Could you retype the records word for word but without any pictures?

Records to use START

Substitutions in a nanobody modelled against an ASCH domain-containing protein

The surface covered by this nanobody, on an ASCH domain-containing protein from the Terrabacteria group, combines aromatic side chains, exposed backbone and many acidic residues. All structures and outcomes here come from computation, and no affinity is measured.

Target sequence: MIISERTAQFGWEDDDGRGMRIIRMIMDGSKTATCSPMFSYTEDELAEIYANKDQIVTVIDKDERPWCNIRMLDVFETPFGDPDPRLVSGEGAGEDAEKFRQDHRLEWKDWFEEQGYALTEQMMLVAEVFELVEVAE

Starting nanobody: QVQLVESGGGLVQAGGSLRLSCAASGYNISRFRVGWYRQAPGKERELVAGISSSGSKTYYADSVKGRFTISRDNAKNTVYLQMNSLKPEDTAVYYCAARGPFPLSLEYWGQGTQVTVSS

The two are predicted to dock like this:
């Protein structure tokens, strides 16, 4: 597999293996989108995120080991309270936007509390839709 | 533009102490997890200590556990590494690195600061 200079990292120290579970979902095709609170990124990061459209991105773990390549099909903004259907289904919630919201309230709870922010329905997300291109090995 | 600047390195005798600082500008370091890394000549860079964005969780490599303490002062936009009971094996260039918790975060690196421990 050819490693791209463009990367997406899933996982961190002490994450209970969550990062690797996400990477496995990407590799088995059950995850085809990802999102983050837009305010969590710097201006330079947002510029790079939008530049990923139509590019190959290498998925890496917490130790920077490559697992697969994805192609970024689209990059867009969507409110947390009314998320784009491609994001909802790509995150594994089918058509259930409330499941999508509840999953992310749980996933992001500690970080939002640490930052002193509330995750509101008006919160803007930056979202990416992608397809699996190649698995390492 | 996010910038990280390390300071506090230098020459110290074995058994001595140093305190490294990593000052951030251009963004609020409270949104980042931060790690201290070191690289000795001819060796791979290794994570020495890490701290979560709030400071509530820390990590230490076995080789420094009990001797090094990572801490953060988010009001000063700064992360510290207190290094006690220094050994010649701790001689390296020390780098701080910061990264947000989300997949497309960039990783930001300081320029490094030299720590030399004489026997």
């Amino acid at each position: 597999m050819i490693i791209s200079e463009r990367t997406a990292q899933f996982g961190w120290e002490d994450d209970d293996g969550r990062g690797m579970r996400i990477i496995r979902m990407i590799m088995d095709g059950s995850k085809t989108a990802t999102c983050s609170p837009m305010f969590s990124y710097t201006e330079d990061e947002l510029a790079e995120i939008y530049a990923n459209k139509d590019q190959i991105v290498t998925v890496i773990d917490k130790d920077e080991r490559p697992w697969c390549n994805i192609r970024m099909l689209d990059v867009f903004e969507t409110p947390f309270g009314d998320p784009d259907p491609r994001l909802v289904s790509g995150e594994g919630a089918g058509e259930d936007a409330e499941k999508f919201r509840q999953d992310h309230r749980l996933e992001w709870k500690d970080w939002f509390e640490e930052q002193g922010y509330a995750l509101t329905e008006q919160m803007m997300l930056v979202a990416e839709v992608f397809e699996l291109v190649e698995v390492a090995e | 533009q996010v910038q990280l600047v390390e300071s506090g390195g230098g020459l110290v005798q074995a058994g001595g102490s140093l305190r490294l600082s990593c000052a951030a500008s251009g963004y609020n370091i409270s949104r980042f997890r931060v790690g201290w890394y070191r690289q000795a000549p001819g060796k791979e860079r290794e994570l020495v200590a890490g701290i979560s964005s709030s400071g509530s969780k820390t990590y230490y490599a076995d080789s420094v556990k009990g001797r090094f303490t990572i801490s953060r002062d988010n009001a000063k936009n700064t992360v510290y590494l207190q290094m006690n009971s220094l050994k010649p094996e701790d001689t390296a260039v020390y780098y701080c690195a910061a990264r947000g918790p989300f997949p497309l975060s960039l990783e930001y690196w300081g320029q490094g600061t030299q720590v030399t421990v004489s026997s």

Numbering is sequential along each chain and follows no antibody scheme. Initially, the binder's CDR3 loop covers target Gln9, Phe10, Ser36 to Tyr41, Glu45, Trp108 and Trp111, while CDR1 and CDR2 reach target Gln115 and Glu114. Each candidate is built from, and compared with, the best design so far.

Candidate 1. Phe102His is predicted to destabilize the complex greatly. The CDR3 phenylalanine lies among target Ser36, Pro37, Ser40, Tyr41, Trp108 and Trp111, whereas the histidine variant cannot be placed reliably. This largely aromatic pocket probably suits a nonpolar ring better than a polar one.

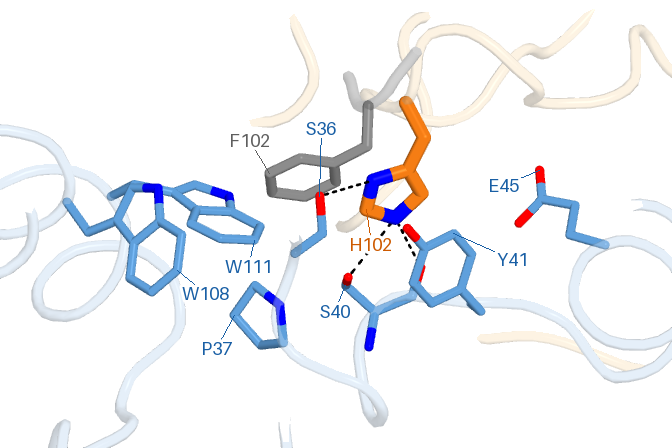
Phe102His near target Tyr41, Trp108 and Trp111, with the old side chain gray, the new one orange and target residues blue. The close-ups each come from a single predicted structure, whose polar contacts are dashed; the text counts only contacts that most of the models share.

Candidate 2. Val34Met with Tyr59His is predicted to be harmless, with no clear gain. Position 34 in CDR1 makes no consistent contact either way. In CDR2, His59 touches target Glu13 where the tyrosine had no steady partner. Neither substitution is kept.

Records to use END

_Answer for the task:_
Substitutions in a nanobody modelled against an ASCH domain-containing protein

The surface covered by this nanobody, on an ASCH domain-containing protein from the Terrabacteria group, combines aromatic side chains, exposed backbone and many acidic residues. All structures and outcomes here come from computation, and no affinity is measured.

Target sequence: MIISERTAQFGWEDDDGRGMRIIRMIMDGSKTATCSPMFSYTEDELAEIYANKDQIVTVIDKDERPWCNIRMLDVFETPFGDPDPRLVSGEGAGEDAEKFRQDHRLEWKDWFEEQGYALTEQMMLVAEVFELVEVAE

Starting nanobody: QVQLVESGGGLVQAGGSLRLSCAASGYNISRFRVGWYRQAPGKERELVAGISSSGSKTYYADSVKGRFTISRDNAKNTVYLQMNSLKPEDTAVYYCAARGPFPLSLEYWGQGTQVTVSS

The two are predicted to dock like this:
């Protein structure tokens, strides 16, 4: 597999293996989108995120080991309270936007509390839709 | 533009102490997890200590556990590494690195600061 200079990292120290579970979902095709609170990124990061459209991105773990390549099909903004259907289904919630919201309230709870922010329905997300291109090995 | 600047390195005798600082500008370091890394000549860079964005969780490599303490002062936009009971094996260039918790975060690196421990 050819490693791209463009990367997406899933996982961190002490994450209970969550990062690797996400990477496995990407590799088995059950995850085809990802999102983050837009305010969590710097201006330079947002510029790079939008530049990923139509590019190959290498998925890496917490130790920077490559697992697969994805192609970024689209990059867009969507409110947390009314998320784009491609994001909802790509995150594994089918058509259930409330499941999508509840999953992310749980996933992001500690970080939002640490930052002193509330995750509101008006919160803007930056979202990416992608397809699996190649698995390492 | 996010910038990280390390300071506090230098020459110290074995058994001595140093305190490294990593000052951030251009963004609020409270949104980042931060790690201290070191690289000795001819060796791979290794994570020495890490701290979560709030400071509530820390990590230490076995080789420094009990001797090094990572801490953060988010009001000063700064992360510290207190290094006690220094050994010649701790001689390296020390780098701080910061990264947000989300997949497309960039990783930001300081320029490094030299720590030399004489026997």
């Amino acid at each position: 597999m050819i490693i791209s200079e463009r990367t997406a990292q899933f996982g961190w120290e002490d994450d209970d293996g969550r990062g690797m579970r996400i990477i496995r979902m990407i590799m088995d095709g059950s995850k085809t989108a990802t999102c983050s609170p837009m305010f969590s990124y710097t201006e330079d990061e947002l510029a790079e995120i939008y530049a990923n459209k139509d590019q190959i991105v290498t998925v890496i773990d917490k130790d920077e080991r490559p697992w697969c390549n994805i192609r970024m099909l689209d990059v867009f903004e969507t409110p947390f309270g009314d998320p784009d259907p491609r994001l909802v289904s790509g995150e594994g919630a089918g058509e259930d936007a409330e499941k999508f919201r509840q999953d992310h309230r749980l996933e992001w709870k500690d970080w939002f509390e640490e930052q002193g922010y509330a995750l509101t329905e008006q919160m803007m997300l930056v979202a990416e839709v992608f397809e699996l291109v190649e698995v390492a090995e | 533009q996010v910038q990280l600047v390390e300071s506090g390195g230098g020459l110290v005798q074995a058994g001595g102490s140093l305190r490294l600082s990593c000052a951030a500008s251009g963004y609020n370091i409270s949104r980042f997890r931060v790690g201290w890394y070191r690289q000795a000549p001819g060796k791979e860079r290794e994570l020495v200590a890490g701290i979560s964005s709030s400071g509530s969780k820390t990590y230490y490599a076995d080789s420094v556990k009990g001797r090094f303490t990572i801490s953060r002062d988010n009001a000063k936009n700064t992360v510290y590494l207190q290094m006690n009971s220094l050994k010649p094996e701790d001689t390296a260039v020390y780098y701080c690195a910061a990264r947000g918790p989300f997949p497309l975060s960039l990783e930001y690196w300081g320029q490094g600061t030299q720590v030399t421990v004489s026997s």

Numbering is sequential along each chain and follows no antibody scheme. Initially, the binder's CDR3 loop covers target Gln9, Phe10, Ser36 to Tyr41, Glu45, Trp108 and Trp111, while CDR1 and CDR2 reach target Gln115 and Glu114. Each candidate is built from, and compared with, the best design so far.

Candidate 1. Phe102His is predicted to destabilize the complex greatly. The CDR3 phenylalanine lies among target Ser36, Pro37, Ser40, Tyr41, Trp108 and Trp111, whereas the histidine variant cannot be placed reliably. This largely aromatic pocket probably suits a nonpolar ring better than a polar one.

Phe102His near target Tyr41, Trp108 and Trp111, with the old side chain gray, the new one orange and target residues blue. The close-ups each come from a single predicted structure, whose polar contacts are dashed; the text counts only contacts that most of the models share.

Candidate 2. Val34Met with Tyr59His is predicted to be harmless, with no clear gain. Position 34 in CDR1 makes no consistent contact either way. In CDR2, His59 touches target Glu13 where the tyrosine had no steady partner. Neither substitution is kept.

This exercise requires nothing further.